### EXERCISE AIM
Repeat precisely the span of lines below that opens with the line containing "The starting nanobody, numbered" and closes with the line containing "16, 4: 049964920071980039076939703090993680", both included.

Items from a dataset
━━━━
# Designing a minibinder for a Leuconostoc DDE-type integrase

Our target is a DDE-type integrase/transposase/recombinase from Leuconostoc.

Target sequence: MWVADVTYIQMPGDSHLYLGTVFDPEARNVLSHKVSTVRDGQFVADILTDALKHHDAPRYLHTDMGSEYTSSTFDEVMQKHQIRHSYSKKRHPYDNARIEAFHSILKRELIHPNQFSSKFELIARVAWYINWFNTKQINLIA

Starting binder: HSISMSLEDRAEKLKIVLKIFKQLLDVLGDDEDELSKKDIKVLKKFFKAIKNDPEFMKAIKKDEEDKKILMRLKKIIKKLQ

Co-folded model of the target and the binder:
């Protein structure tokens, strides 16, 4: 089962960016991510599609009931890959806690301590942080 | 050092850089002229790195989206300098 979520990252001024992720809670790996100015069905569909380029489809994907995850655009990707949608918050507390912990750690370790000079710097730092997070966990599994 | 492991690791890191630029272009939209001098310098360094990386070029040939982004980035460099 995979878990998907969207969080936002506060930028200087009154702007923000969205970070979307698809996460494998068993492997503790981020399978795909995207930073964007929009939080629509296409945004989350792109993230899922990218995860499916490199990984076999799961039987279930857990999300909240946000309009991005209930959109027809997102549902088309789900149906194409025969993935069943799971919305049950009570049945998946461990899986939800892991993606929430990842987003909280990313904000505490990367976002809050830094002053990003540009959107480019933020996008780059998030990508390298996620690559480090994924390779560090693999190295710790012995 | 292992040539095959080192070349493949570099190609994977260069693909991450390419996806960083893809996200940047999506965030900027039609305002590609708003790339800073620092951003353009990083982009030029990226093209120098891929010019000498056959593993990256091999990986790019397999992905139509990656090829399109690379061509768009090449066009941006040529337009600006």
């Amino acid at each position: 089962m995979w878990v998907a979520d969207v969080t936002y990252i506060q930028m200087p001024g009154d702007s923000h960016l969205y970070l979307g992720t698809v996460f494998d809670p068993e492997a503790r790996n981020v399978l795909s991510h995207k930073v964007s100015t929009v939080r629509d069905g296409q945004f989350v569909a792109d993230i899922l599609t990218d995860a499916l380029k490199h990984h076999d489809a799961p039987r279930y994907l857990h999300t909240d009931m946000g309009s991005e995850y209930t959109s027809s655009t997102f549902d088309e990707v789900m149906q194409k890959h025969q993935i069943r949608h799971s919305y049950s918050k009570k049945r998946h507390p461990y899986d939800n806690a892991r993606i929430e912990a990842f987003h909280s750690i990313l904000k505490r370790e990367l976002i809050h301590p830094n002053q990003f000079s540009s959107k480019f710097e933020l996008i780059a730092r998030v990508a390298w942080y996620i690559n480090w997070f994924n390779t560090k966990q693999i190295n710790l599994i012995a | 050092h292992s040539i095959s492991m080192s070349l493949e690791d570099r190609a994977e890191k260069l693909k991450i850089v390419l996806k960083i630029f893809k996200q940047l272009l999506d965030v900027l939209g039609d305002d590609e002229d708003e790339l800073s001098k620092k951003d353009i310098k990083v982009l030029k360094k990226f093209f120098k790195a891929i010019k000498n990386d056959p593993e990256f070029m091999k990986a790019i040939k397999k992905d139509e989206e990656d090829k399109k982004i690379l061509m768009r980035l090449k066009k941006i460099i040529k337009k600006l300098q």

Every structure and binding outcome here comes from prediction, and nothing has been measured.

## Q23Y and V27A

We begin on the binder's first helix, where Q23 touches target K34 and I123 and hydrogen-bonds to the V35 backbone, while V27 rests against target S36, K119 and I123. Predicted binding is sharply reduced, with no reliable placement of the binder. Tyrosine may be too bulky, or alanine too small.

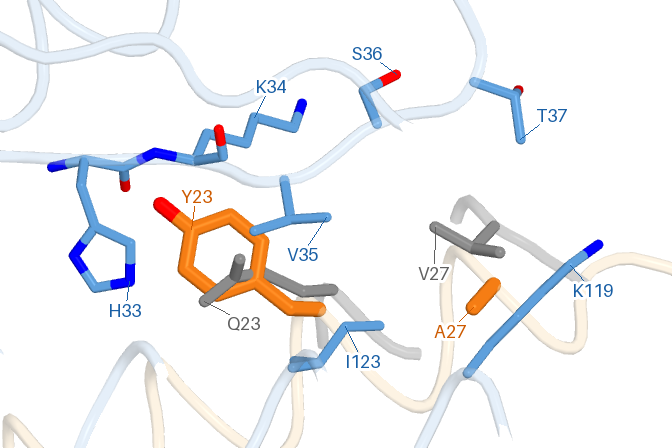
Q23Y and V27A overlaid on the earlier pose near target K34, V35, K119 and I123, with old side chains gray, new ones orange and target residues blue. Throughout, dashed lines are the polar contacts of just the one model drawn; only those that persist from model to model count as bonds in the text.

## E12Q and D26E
━━━━
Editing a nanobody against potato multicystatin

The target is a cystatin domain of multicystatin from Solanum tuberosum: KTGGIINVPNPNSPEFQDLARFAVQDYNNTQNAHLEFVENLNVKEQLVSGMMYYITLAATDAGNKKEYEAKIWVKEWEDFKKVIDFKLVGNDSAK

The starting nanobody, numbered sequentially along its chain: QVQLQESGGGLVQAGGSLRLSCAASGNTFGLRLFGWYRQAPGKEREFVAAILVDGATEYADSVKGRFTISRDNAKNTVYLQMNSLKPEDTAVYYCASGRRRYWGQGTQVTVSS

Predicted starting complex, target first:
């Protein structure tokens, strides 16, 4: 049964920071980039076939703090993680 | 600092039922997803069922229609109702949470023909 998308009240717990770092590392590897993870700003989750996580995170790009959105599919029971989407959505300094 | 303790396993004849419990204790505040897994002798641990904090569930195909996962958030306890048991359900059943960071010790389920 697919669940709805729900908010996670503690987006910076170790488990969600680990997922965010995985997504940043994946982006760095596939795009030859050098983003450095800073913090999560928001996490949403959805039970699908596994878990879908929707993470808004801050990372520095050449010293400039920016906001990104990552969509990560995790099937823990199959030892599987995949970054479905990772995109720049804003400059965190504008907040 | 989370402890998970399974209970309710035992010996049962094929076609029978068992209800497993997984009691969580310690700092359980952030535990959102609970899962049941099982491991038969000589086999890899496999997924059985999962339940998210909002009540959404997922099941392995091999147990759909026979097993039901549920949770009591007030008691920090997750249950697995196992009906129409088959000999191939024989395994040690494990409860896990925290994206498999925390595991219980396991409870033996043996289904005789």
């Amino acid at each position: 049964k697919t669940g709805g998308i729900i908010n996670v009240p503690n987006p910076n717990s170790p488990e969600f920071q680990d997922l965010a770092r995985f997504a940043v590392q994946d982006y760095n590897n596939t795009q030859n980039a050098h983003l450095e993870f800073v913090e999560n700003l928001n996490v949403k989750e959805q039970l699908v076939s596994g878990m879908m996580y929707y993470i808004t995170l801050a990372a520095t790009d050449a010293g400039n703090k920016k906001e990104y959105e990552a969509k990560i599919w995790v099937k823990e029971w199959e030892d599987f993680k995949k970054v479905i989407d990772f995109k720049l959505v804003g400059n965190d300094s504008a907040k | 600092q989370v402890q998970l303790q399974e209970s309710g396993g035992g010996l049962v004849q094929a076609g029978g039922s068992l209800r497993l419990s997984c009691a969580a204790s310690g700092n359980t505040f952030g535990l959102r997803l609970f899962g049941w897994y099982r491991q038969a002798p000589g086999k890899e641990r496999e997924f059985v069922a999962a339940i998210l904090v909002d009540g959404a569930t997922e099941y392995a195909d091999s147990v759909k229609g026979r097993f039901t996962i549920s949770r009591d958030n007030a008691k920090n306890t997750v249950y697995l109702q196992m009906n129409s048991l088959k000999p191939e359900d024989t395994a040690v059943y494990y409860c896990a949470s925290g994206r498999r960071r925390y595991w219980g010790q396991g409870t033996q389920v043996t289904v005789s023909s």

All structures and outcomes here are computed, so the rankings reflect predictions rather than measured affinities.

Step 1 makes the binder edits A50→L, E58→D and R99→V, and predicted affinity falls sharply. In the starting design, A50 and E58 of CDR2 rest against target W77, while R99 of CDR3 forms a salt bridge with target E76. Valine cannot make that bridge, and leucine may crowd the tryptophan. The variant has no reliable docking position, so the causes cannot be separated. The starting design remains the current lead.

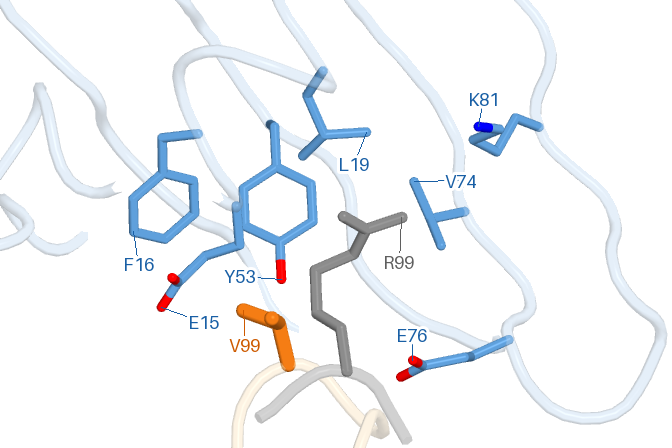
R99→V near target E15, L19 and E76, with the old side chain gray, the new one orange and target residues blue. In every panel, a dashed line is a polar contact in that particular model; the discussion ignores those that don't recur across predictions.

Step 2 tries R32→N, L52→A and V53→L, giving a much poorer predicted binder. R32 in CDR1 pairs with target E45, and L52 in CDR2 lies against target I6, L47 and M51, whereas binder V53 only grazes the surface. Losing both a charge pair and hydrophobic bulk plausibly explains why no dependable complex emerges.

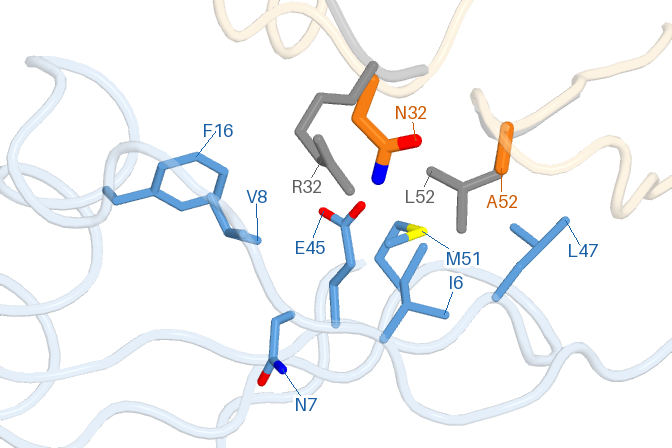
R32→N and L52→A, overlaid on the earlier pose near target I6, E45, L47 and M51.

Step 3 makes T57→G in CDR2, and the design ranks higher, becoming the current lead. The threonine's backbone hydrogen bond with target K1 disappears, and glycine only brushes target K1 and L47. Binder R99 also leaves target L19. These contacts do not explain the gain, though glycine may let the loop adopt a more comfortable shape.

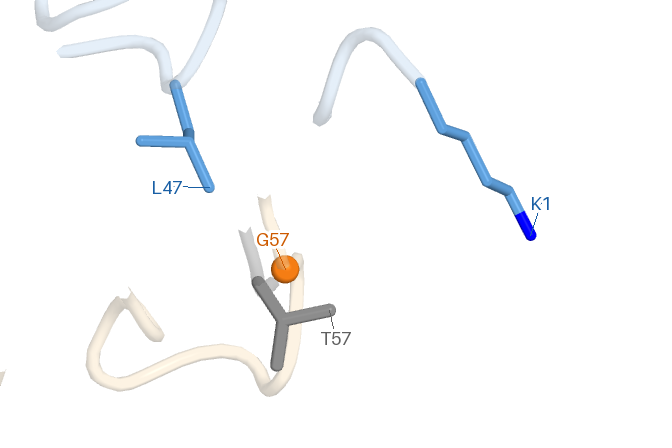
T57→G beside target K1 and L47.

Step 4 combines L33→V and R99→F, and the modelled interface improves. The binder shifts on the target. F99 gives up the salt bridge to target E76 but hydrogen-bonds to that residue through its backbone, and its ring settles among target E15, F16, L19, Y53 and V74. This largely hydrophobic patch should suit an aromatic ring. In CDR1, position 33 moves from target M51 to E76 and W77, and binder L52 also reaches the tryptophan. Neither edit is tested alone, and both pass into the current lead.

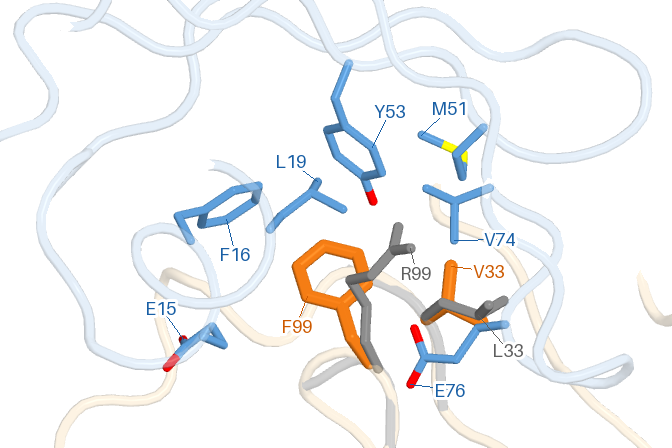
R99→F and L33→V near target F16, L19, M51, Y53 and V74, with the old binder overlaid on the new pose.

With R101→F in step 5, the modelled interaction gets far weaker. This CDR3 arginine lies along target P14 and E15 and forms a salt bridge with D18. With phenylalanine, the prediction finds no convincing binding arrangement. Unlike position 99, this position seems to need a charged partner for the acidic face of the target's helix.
━━━━
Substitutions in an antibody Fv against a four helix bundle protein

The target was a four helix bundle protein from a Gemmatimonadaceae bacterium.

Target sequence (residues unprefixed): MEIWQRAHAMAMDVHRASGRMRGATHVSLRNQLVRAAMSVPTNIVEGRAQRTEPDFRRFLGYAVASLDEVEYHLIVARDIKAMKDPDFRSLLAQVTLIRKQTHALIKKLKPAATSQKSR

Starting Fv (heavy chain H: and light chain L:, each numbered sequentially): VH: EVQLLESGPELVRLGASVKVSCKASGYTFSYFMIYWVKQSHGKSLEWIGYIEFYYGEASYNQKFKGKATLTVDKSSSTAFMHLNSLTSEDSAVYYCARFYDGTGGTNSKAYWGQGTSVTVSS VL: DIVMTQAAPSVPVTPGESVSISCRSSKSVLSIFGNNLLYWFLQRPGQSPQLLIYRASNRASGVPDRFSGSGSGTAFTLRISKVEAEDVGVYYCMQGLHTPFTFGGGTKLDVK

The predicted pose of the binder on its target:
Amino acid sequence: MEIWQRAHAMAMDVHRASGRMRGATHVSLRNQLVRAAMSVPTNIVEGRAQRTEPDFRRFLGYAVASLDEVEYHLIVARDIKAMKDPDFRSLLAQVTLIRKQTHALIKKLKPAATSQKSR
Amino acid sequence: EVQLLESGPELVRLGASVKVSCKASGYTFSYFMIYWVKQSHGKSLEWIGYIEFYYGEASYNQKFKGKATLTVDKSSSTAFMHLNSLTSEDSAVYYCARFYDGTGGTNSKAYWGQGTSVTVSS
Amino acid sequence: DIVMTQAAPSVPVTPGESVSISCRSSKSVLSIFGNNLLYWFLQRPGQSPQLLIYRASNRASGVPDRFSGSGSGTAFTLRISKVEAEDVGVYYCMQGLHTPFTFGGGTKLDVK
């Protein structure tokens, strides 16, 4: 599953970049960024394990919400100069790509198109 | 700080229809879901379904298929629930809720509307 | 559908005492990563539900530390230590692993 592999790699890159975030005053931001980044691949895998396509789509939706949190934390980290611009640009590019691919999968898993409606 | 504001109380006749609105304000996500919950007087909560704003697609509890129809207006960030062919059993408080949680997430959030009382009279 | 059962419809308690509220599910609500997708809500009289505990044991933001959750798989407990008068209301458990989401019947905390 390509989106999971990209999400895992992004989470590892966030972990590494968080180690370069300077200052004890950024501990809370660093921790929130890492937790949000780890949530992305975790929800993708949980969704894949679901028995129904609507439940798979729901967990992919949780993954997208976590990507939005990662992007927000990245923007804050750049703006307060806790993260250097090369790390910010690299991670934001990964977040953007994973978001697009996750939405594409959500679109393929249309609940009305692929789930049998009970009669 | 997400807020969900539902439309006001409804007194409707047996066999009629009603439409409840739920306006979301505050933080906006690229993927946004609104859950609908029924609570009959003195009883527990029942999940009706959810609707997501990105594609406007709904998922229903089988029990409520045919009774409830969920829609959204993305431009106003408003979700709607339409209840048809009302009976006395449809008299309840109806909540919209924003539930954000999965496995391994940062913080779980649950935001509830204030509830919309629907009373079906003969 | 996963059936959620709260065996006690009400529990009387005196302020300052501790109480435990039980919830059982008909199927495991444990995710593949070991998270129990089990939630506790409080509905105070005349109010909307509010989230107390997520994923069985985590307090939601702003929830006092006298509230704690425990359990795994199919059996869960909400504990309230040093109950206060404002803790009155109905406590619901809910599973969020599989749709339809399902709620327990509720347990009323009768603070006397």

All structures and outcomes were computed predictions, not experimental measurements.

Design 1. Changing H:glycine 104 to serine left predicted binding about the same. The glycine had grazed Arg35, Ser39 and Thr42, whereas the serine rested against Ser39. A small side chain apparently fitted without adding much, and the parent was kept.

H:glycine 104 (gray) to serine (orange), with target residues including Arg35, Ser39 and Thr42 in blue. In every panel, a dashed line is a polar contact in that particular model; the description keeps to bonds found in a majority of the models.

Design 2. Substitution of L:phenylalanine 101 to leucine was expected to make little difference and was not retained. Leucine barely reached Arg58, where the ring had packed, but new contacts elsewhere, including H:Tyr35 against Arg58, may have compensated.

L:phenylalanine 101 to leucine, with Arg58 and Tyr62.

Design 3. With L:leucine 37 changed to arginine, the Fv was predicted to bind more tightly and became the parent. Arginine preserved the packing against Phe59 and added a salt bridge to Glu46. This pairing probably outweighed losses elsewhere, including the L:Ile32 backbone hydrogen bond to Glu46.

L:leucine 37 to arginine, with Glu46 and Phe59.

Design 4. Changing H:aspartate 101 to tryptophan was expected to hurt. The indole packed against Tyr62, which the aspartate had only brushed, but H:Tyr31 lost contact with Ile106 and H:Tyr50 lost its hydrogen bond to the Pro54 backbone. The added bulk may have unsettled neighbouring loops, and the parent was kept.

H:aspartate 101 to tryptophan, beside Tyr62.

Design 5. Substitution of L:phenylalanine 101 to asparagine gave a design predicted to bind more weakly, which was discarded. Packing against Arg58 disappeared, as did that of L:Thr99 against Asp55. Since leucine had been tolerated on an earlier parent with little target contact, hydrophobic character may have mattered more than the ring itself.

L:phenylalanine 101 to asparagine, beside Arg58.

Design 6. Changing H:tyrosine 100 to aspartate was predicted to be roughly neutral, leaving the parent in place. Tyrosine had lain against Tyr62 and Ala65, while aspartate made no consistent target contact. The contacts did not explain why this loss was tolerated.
━━━━
### RESPONSE TO THIS TASK
The starting nanobody, numbered sequentially along its chain: QVQLQESGGGLVQAGGSLRLSCAASGNTFGLRLFGWYRQAPGKEREFVAAILVDGATEYADSVKGRFTISRDNAKNTVYLQMNSLKPEDTAVYYCASGRRRYWGQGTQVTVSS

Predicted starting complex, target first:
């Protein structure tokens, strides 16, 4: 049964920071980039076939703090993680 | 600092039922997803069922229609109702949470023909 998308009240717990770092590392590897993870700003989750996580995170790009959105599919029971989407959505300094 | 303790396993004849419990204790505040897994002798641990904090569930195909996962958030306890048991359900059943960071010790389920 697919669940709805729900908010996670503690987006910076170790488990969600680990997922965010995985997504940043994946982006760095596939795009030859050098983003450095800073913090999560928001996490949403959805039970699908596994878990879908929707993470808004801050990372520095050449010293400039920016906001990104990552969509990560995790099937823990199959030892599987995949970054479905990772995109720049804003400059965190504008907040 | 989370402890998970399974209970309710035992010996049962094929076609029978068992209800497993997984009691969580310690700092359980952030535990959102609970899962049941099982491991038969000589086999890899496999997924059985999962339940998210909002009540959404997922099941392995091999147990759909026979097993039901549920949770009591007030008691920090997750249950697995196992009906129409088959000999191939024989395994040690494990409860896990925290994206498999925390595991219980396991409870033996043996289904005789």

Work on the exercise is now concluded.